WORK ITEM -
Return each line of the listing that contains the string "laid".

STORED DATA -

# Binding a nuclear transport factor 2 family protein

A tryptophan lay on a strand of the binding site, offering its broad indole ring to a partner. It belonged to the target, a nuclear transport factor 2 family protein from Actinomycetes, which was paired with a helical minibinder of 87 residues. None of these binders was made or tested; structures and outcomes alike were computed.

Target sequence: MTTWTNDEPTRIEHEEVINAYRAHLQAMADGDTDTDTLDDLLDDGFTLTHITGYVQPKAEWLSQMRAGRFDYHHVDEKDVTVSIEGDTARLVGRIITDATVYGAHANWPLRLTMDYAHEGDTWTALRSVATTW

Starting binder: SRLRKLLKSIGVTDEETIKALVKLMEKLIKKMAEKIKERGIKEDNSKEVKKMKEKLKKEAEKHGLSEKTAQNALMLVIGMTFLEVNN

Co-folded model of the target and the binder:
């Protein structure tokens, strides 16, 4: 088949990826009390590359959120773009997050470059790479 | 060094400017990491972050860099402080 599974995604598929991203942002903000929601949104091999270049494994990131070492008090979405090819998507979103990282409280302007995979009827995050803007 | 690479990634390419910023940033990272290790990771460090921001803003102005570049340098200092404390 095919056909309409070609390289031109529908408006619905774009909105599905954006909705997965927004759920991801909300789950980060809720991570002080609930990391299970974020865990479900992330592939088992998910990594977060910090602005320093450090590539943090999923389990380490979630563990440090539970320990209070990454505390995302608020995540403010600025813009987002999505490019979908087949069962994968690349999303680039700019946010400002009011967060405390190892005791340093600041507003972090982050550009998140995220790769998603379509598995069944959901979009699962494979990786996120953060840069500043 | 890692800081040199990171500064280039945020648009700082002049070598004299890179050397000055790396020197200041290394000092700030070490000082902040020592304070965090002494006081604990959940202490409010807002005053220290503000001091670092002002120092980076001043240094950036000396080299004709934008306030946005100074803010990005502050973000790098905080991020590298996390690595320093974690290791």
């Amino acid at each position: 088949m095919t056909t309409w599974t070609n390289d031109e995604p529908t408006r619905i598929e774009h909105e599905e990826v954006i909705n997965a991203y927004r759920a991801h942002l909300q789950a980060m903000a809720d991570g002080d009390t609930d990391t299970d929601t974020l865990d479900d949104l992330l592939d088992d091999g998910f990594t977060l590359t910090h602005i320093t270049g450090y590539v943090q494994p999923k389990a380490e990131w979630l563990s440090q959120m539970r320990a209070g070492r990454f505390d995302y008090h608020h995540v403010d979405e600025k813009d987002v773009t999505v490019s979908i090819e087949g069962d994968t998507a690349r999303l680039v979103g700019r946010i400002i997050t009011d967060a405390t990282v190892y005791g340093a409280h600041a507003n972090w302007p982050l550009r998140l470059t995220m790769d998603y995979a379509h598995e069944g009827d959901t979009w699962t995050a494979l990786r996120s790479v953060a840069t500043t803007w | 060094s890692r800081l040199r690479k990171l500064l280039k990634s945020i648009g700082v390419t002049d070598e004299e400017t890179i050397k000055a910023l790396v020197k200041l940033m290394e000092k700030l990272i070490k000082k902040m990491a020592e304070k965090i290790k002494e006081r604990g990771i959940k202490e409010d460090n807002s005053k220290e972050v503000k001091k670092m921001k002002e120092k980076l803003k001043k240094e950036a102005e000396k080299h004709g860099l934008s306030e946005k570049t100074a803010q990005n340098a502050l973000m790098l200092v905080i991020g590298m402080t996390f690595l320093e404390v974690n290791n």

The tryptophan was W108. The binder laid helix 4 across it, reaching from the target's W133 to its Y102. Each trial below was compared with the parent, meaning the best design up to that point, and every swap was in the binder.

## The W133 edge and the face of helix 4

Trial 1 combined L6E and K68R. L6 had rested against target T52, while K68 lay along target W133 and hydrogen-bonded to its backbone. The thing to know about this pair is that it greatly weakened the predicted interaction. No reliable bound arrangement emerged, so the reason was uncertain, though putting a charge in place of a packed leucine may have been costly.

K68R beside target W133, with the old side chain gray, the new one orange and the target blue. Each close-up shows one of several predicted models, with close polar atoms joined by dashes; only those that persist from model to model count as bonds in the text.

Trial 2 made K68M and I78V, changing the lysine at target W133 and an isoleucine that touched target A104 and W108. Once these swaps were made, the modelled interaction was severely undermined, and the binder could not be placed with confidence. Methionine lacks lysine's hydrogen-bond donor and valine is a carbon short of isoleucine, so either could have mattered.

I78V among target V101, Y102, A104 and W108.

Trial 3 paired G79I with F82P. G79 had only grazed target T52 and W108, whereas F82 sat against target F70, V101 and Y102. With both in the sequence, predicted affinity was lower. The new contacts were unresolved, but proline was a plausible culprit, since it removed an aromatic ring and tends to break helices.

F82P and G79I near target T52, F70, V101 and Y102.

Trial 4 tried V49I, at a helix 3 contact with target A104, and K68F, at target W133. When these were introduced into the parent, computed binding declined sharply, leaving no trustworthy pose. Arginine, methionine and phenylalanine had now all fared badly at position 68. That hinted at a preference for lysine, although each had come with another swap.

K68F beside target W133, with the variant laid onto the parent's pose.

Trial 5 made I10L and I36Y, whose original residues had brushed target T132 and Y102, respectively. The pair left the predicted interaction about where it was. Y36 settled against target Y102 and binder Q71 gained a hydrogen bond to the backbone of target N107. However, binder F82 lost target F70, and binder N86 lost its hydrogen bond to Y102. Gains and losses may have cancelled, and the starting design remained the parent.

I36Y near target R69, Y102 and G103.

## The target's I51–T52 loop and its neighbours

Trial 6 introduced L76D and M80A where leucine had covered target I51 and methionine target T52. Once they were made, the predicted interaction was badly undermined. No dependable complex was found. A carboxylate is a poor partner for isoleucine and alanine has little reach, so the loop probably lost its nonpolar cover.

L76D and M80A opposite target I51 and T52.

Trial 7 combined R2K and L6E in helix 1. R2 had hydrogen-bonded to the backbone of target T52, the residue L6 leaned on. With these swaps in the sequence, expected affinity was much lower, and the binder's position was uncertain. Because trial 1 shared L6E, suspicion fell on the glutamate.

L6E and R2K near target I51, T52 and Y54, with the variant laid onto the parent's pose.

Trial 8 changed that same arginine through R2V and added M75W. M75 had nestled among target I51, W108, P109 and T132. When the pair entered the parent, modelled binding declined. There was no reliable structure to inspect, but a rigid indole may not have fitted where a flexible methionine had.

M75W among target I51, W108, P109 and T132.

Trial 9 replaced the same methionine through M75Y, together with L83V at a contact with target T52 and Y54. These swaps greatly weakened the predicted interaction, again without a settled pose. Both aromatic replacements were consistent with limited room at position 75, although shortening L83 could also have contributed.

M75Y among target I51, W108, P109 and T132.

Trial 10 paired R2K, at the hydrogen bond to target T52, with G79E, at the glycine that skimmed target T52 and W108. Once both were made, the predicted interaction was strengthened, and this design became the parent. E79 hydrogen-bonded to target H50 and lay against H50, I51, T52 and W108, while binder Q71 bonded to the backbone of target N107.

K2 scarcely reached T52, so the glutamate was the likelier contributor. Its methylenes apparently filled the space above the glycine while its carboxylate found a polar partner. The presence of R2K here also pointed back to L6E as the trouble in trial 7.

SOLUTION FOR THIS TASK -
The tryptophan was W108. The binder laid helix 4 across it, reaching from the target's W133 to its Y102. Each trial below was compared with the parent, meaning the best design up to that point, and every swap was in the binder.
K68F beside target W133, with the variant laid onto the parent's pose.
L6E and R2K near target I51, T52 and Y54, with the variant laid onto the parent's pose.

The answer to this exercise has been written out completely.